I met the diplomatic agent, by appointment, at the old Jerusalem Coffee House, near Corn Hill, and he showed me a commission from Prince Nicholas himself to establish his responsibility. He wanted me to deliver a cargo of arms at Cattaro for Montenegro and said he was willing to pay liberally but not extravagantly for the service, as the danger, to one skilled in the handling of contraband, would be slight. I inquired what he proposed to do with the arms after they reached Cattaro, as their importation into his country was forbidden, but he politely replied that that was something with which I need not concern myself, inasmuch as he could positively assure me that I need have no fear of having my ship seized at Cattaro or getting into trouble there. He told me the Montenegrins proposed to take advantage of the Russo-Turkish war, which was then certain, though it was not formally declared until April 27, to make a determined effort to throw off the Turkish yoke, and that the arms were urgently needed for that purpose. He said that if the Porte heard so much as a hint that they were buying arms I might be stopped by a Turkish ship; therefore the greatest secrecy must be maintained and I should be prepared with a full set of forged papers which would be so convincing that any Turk who might board my ship would be afraid to inspect the cargo for fear of offending England.

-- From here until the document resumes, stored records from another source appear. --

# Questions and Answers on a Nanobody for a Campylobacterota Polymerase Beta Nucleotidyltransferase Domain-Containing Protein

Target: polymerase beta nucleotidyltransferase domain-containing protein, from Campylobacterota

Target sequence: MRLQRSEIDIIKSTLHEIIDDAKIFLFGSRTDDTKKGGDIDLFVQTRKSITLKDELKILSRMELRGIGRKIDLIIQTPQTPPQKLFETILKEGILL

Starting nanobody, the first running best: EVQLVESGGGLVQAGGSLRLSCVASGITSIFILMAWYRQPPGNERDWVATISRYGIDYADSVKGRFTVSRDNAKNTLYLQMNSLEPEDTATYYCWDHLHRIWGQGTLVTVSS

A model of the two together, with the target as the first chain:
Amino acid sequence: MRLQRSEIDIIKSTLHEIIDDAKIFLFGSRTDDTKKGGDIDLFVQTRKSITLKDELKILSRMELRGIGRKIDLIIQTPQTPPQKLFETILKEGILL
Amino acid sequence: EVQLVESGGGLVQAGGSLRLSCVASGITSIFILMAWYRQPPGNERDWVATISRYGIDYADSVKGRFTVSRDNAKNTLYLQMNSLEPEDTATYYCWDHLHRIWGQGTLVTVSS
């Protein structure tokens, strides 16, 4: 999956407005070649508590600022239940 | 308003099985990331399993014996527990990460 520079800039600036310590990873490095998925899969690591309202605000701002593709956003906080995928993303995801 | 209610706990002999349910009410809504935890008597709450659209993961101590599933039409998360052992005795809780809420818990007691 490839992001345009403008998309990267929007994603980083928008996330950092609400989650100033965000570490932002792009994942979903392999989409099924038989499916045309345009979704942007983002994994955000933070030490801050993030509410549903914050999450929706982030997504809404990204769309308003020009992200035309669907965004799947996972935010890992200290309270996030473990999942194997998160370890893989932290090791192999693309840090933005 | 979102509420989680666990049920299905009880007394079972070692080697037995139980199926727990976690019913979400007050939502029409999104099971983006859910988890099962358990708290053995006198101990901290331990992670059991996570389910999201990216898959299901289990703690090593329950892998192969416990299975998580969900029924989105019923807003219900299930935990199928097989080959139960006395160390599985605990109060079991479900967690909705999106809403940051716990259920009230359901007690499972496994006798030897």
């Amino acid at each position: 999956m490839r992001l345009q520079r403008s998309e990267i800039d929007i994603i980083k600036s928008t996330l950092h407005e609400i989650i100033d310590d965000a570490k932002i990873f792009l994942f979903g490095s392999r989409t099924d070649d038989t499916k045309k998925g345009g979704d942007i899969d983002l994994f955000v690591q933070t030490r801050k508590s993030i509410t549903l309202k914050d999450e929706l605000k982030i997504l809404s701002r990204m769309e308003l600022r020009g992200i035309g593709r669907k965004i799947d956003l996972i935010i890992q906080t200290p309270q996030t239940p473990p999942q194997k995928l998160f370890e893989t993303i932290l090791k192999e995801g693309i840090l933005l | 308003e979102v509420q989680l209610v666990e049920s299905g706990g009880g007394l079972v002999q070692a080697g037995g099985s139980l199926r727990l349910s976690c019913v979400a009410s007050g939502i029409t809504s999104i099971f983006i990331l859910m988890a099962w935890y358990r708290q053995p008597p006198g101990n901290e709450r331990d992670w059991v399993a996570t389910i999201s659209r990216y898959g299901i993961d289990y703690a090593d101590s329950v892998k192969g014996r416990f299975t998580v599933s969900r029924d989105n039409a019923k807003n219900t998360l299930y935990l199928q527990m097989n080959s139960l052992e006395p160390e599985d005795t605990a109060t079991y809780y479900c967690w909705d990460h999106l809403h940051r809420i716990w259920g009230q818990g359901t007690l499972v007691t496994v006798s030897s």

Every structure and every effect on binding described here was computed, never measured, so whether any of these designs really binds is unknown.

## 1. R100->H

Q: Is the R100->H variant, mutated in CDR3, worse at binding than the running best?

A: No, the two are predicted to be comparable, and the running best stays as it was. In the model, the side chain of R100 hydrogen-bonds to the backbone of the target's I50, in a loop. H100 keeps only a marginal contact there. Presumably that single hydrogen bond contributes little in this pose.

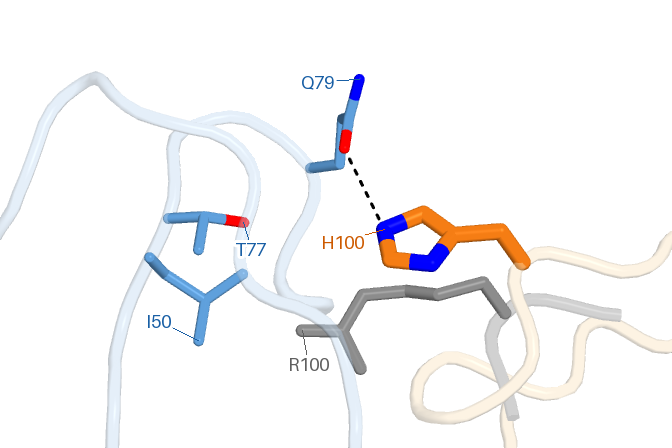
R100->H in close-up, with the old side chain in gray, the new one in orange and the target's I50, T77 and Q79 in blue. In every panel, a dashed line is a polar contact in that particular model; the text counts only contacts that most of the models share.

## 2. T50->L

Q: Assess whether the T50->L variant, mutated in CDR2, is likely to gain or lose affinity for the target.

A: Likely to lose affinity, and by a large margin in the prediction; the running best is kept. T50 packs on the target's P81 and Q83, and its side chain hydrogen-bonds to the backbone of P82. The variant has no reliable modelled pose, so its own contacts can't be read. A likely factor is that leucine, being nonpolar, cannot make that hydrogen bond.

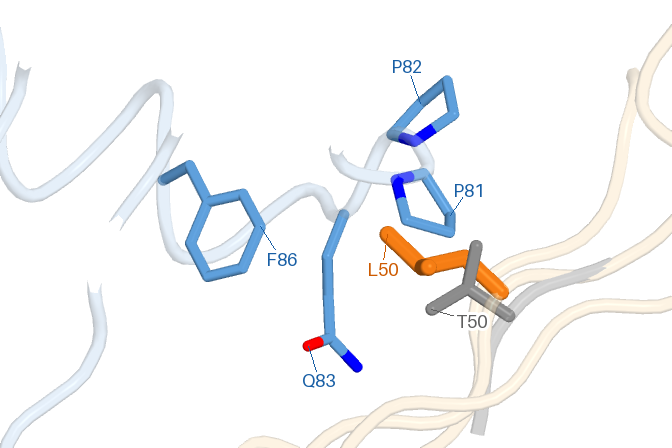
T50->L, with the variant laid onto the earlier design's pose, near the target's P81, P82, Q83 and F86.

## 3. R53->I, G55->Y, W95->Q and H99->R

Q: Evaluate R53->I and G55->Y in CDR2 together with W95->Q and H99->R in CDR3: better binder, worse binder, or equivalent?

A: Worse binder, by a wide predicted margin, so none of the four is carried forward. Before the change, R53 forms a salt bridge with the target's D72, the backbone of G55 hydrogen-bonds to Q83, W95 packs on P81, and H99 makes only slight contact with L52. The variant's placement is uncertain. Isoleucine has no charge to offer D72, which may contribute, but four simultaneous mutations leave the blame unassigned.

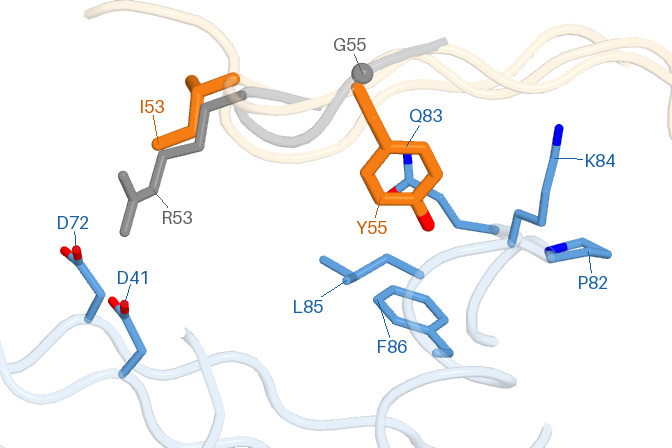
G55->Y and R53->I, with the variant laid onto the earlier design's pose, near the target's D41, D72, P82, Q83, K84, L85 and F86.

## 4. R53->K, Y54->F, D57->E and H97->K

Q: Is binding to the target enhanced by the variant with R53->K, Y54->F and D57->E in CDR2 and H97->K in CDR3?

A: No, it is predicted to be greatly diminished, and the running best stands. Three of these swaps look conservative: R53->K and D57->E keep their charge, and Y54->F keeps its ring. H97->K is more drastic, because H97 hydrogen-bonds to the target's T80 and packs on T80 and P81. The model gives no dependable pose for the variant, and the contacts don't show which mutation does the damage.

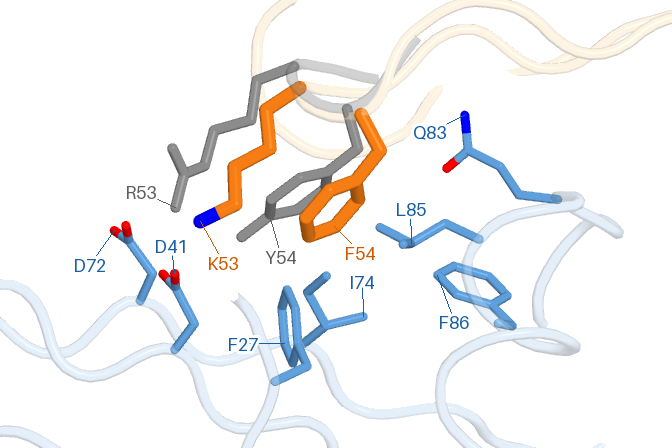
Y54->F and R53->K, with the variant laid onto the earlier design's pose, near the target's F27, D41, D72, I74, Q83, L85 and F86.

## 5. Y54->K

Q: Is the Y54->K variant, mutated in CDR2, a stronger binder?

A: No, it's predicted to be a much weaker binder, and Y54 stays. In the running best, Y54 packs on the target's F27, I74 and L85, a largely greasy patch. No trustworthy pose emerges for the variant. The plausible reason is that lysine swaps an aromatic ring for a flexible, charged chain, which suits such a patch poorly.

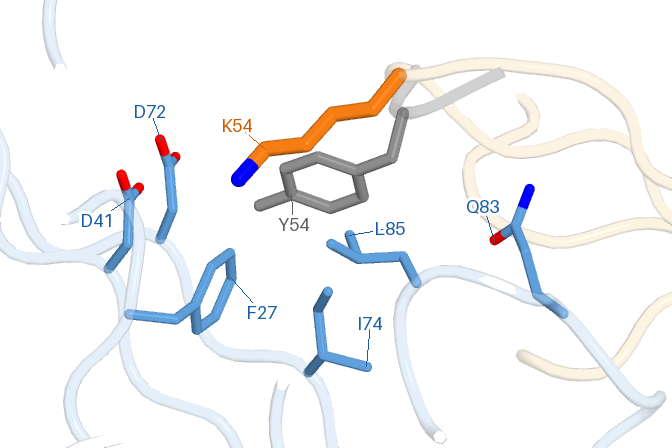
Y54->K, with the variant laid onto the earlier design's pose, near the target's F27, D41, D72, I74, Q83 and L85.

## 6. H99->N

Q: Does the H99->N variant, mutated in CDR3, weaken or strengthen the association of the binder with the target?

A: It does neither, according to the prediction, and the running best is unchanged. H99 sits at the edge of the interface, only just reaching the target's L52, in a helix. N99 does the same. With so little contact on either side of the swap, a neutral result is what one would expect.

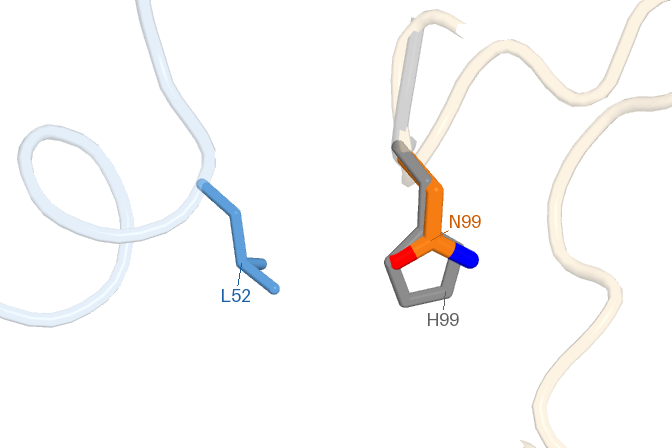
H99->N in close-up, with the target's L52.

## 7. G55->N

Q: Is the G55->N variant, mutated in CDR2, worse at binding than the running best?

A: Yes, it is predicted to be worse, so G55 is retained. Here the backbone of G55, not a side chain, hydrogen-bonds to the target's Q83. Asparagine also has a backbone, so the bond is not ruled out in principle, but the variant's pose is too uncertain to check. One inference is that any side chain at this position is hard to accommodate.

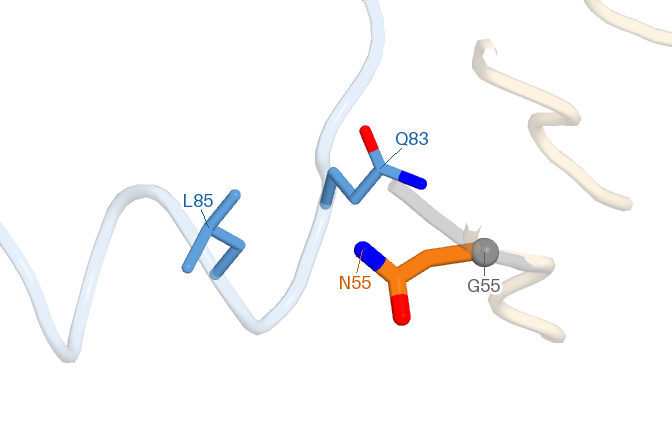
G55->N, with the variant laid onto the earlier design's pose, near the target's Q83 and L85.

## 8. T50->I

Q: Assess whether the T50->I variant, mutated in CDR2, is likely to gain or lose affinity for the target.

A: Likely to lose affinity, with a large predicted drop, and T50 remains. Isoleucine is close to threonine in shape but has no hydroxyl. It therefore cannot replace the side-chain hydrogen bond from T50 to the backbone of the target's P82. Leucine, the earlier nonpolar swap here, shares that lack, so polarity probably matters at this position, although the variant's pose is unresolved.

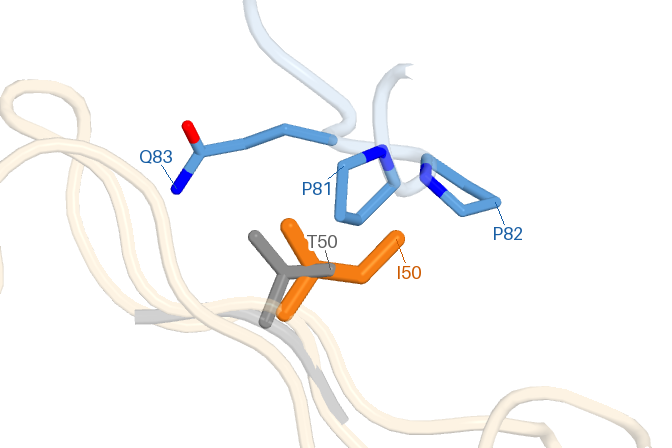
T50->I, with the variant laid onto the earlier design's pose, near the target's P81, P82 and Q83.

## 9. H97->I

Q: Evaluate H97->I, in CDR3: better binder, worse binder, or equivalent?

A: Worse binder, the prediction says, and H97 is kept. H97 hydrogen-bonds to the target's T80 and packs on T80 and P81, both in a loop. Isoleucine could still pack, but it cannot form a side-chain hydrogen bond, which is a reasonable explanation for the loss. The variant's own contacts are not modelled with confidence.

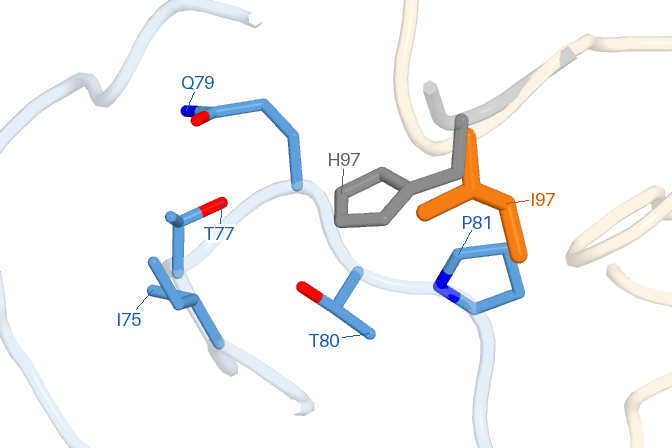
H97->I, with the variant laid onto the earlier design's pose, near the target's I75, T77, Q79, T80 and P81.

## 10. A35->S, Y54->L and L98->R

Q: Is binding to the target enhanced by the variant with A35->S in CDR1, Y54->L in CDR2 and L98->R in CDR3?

We came to terms without any difficulty, as I was anxious to get back into my own business, and, as I had no ship of my own, I chartered a small steamship for the voyage. The arms were shipped to Amsterdam, to conceal their real destination, and I picked them up there, after they had been repacked into cases weighing from one hundred and fifty to two hundred pounds. This was done so that they could be taken up the mountain-side from Cattaro on muleback without unpacking. There were about ten thousand rifles and a great quantity of ammunition. We encountered no inquisitive Turks and the trip was made without incident. Cattaro is buried at the head of the Bocche di Cattaro (mouths of Cattaro), a great S-shaped bay, and rare scenic views of impressive grandeur were opened up to us with every turn of the tortuous channel, as we wound our way through it. Bold, bluff mountains ran right down to the water’s edge and off to the north were the high peaks of Herzegovina.